In his 2009 article Placing the Normative Logics of Accountability in “Thick” Perspective, Alnoor Ebrahim examines the genesis what he calls the “normative logics” of the accountability revolution. Specifically, Ebrahim is concerned with the “conventional wisdom” that accountability reforms have in fact produced more meaningful accountability. For Ebrahim, an evaluation of the political and social context that nurtured these reforms and the actual impact of these reforms on nonprofit behavior are necessary to develop a more substantive understanding of what meaningful accountability might look like. Ultimately, meaningful accountability enables and enhances a nonprofit organization’s ability to build a vibrant civil society and address social problems rather than serving as a straitjacket on human agency.

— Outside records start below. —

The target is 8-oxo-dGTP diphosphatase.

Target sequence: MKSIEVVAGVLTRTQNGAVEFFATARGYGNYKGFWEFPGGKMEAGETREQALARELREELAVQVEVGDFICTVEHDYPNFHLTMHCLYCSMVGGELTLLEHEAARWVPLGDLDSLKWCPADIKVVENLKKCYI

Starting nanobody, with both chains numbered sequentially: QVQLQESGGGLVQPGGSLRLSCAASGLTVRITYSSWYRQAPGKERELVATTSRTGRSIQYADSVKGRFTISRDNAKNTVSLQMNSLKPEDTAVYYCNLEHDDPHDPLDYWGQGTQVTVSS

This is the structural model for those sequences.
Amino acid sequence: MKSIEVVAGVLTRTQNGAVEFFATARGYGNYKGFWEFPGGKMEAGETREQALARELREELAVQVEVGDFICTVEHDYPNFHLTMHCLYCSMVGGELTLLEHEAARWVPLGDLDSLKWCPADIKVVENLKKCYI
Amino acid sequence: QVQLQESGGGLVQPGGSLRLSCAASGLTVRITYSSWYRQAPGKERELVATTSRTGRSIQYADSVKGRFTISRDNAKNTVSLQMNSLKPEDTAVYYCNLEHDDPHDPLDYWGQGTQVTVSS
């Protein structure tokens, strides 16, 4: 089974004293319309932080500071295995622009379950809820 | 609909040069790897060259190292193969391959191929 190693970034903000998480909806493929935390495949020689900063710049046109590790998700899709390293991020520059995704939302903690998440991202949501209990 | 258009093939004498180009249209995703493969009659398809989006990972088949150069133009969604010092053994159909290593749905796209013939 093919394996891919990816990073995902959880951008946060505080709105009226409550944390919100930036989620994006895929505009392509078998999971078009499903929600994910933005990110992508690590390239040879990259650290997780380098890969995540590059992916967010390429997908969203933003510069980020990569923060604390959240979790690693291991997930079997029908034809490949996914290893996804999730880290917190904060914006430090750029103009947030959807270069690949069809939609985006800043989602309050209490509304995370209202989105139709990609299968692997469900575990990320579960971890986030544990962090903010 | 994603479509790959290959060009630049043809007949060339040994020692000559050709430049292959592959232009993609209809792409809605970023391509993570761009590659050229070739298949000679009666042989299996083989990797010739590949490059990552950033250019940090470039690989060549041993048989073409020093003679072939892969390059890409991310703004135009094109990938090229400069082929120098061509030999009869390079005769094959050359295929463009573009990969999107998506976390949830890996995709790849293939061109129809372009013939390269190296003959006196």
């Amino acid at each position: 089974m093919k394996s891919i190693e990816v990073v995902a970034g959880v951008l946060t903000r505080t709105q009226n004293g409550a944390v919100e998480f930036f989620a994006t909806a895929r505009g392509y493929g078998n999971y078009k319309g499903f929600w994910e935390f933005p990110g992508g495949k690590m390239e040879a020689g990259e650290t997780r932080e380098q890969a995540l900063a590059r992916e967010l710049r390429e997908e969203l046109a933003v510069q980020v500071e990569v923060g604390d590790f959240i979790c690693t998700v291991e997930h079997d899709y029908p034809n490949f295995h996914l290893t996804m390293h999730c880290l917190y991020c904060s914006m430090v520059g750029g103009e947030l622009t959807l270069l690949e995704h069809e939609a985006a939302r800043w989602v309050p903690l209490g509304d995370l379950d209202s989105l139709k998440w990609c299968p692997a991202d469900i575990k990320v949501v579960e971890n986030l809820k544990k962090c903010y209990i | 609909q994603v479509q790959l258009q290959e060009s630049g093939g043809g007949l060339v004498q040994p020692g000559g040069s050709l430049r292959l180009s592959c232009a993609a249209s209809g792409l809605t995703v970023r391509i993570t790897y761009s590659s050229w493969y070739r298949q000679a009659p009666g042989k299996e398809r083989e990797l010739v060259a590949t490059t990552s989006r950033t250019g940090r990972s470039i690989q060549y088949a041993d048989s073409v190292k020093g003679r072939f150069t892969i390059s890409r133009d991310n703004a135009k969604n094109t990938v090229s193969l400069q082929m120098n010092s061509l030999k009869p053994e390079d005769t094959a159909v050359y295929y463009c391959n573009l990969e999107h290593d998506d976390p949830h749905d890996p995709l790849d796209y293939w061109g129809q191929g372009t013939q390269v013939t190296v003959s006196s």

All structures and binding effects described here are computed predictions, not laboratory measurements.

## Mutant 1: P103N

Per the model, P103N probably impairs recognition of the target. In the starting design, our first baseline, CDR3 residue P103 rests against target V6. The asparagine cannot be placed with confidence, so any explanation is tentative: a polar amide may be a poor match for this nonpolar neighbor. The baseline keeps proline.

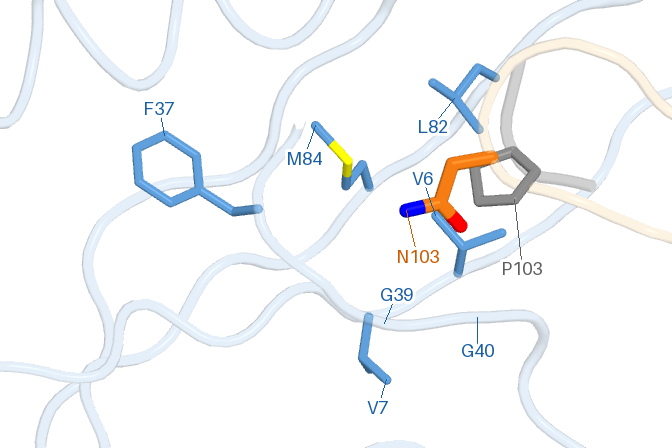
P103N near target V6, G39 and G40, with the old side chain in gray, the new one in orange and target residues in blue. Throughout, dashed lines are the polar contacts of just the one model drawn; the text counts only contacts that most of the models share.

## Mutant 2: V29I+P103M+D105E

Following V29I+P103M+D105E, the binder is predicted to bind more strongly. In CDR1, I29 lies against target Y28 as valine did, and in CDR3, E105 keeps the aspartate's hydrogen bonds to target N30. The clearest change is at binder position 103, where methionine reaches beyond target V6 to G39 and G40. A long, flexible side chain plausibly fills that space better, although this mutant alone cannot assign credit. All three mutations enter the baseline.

Ebrahim begins his analysis by pointing out that nonprofit and nongovernmental organizations have traditionally been regarded as pillars of integrity and ethical behavior, a vital “third sector” in democratic societies. Following some high profile cases of malfeasance, mismanagement of resources, and/or outright corruption, public confidence in these organizations began to diminish. This atmosphere of mounting distrust prompted the public, lawmakers, regulators, contributors, and even nonprofits to demand more accountability. Yet, as Ebrahim ponders, in the push for accountability, has rhetoric replaced substance?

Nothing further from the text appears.